Ухов возбужденно, в большом количестве выделял из себя морщины и складки, увеличивался в размерах, словно внутри него шло бурное создание тканей, и их избыток извергался на поверхность лица.
– В новой экономике, которая, что там греха таить, бывает и грязной, и черной, и неопрятной… А как же иначе? Как первичный капитал наработать?.. В новой экономике важно иметь нравственное прикрытие, гуманитарную цель. В нашем фонде – это память об убиенных солдатах. Это нравственно и гуманно. А бизнес – это второе, невидимое миру занятие!
– Великолепно! – сказал Белосельцев. – Здравый смысл и одновременно романтика! Точный расчет и полет фантазии!
Ухов всматривался в Белосельцева. Морщины слабо трепетали, как загадочные органы жизни, с помощью которых усваивались и потреблялись рассеянные в пространстве энергии.
– Я тоже думал об одном проекте, но не с кем было поделиться. Казалось, меня могут не понять, осудить. Но вам сообщу.

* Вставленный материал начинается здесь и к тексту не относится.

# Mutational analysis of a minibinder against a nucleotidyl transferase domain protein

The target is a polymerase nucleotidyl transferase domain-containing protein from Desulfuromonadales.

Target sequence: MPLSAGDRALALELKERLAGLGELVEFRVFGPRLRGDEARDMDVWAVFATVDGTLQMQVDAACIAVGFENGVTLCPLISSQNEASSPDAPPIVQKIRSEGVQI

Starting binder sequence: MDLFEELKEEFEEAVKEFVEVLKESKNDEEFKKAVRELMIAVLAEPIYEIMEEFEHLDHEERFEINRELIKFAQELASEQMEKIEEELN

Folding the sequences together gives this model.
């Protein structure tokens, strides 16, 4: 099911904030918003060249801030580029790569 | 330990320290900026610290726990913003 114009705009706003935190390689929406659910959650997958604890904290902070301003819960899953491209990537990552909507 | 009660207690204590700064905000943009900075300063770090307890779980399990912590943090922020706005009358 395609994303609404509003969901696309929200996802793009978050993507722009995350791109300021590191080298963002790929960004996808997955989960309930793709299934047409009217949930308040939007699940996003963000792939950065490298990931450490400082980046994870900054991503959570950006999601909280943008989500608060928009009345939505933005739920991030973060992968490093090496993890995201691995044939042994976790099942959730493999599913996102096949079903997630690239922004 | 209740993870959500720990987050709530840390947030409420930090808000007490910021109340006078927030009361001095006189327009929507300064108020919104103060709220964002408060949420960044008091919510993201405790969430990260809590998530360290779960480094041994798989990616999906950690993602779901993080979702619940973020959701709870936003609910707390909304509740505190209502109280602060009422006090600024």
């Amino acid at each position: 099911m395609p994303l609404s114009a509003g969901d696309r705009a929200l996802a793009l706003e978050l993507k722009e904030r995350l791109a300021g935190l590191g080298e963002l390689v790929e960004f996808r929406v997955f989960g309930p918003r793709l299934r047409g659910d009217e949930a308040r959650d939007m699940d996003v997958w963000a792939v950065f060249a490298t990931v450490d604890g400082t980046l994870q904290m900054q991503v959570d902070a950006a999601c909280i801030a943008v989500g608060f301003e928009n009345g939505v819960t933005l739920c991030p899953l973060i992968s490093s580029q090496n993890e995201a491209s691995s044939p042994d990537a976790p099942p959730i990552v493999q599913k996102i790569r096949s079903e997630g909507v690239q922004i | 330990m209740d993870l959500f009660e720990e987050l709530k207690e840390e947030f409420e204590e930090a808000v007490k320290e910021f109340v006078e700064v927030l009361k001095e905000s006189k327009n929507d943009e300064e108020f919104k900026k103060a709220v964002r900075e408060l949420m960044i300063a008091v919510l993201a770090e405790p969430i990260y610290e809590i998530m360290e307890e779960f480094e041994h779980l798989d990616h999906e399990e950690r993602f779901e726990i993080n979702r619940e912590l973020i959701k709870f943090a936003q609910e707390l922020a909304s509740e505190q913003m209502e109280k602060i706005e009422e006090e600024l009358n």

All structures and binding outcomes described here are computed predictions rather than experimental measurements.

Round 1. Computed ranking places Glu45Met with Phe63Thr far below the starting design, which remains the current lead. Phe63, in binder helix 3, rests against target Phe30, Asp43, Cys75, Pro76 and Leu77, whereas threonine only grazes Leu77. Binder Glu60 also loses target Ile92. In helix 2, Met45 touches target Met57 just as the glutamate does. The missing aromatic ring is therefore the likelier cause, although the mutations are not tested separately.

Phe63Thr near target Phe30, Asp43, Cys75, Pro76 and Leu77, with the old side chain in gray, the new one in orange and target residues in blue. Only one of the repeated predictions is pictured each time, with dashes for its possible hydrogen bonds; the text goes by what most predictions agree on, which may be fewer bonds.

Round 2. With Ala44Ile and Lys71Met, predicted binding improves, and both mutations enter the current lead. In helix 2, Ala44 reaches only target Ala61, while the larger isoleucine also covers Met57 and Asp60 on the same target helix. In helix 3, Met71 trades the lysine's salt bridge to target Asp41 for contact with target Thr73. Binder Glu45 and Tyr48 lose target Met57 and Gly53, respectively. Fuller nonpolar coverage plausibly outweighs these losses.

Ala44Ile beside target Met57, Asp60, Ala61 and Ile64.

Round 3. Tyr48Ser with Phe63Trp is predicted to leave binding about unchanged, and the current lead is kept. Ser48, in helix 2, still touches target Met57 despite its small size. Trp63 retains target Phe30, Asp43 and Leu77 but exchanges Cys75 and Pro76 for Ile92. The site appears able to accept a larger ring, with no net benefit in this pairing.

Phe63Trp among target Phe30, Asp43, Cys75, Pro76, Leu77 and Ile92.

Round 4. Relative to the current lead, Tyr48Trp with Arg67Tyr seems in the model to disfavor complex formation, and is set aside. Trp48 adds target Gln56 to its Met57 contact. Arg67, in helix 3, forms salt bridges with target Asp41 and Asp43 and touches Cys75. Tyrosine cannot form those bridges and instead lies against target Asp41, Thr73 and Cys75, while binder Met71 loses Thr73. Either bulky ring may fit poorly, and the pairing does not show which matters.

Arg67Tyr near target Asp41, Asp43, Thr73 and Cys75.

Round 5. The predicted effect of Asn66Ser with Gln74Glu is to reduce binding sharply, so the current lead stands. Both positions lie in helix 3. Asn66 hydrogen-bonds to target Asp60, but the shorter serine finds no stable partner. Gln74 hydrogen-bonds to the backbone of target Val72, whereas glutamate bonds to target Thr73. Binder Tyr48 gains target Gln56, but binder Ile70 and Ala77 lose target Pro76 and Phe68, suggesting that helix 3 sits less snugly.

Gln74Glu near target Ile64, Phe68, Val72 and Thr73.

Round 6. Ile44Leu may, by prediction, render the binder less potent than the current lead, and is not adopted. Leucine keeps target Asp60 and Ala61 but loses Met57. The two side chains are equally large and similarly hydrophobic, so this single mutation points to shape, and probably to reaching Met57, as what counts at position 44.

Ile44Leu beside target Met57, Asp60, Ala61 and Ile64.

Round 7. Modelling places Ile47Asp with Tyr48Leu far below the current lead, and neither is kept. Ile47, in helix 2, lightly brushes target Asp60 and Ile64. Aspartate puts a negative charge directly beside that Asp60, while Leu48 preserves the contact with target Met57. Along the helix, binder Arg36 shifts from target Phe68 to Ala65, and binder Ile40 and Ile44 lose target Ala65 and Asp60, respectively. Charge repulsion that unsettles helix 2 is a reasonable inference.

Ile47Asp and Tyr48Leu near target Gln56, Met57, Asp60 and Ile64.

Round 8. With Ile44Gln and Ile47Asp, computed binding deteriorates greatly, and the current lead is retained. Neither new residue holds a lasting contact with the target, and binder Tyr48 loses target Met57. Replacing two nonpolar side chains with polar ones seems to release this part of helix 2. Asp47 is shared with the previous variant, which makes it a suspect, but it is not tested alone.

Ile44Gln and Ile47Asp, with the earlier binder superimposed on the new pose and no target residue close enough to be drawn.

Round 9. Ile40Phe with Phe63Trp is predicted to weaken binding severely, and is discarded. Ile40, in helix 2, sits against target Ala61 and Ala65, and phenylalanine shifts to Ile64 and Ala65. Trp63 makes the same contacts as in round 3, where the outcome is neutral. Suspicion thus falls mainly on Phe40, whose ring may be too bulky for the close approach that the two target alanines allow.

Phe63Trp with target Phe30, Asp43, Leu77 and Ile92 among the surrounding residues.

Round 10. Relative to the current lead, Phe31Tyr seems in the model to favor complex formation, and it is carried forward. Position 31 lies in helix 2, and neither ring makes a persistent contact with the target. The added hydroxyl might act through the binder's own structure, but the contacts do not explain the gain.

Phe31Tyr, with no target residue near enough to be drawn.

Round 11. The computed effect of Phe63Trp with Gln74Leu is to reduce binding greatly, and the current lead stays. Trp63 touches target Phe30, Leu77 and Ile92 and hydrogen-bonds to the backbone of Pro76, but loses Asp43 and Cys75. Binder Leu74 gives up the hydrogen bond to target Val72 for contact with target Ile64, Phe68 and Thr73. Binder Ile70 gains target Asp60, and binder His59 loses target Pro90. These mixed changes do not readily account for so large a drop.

– Что за проект? – ласково спросил Ухов.
– Путешествие по архипелагу ГУЛАГ! Туристический маршрут по местам заключений для иностранцев… Чем можно удивить чужеземца в России? Развалюхами-церквями? Убогими городами? Допотопной техникой? А вот ГУЛАГом удивим! Эта экзотика стоит денег. Я бы основал туристическое агентство. Вклад небольшой, а прибыль огромная!
– Это как же? – поощрял его Ухов, вываливая на лице складку за складкой, словно он весь перетекал наружу, выворачивался наизнанку, и скоро его модный летний костюм, дорогие запонки, часы на золотом браслете окажутся глубоко внутри, а на поверхности будут влажно пульсировать и блестеть слизистые оболочки и ткани с красно-синими ручьями дрожащих вен и артерий.
– Самых богатых, пресыщенных миллионеров – колесными пароходами и тюремными баржами по сибирским рекам – на Север! Пароходы «Ягода», «Ежов», «Берия»!
– Оригинально! – загорелся Ухов. – Они бы сели, поплыли. Я знаю их психологию.
– Сажать их не в каюты, а в камеры! Кормить баландой и пайкой. В камере – параша. В дверях – глазок. И конвоиров – погрубей и пожилистей!
– Они бы приняли эту игру! Фотографировались бы с конвоирами, в бушлатах, с номерными бирками.
– Где-нибудь в низовьях Оби или Лены выгрузить на берег, с овчарками, и этапом, по раскисшей дороге среди комарья. Мат, автоматчики, лай собак! Гнать их в лагерь километра два!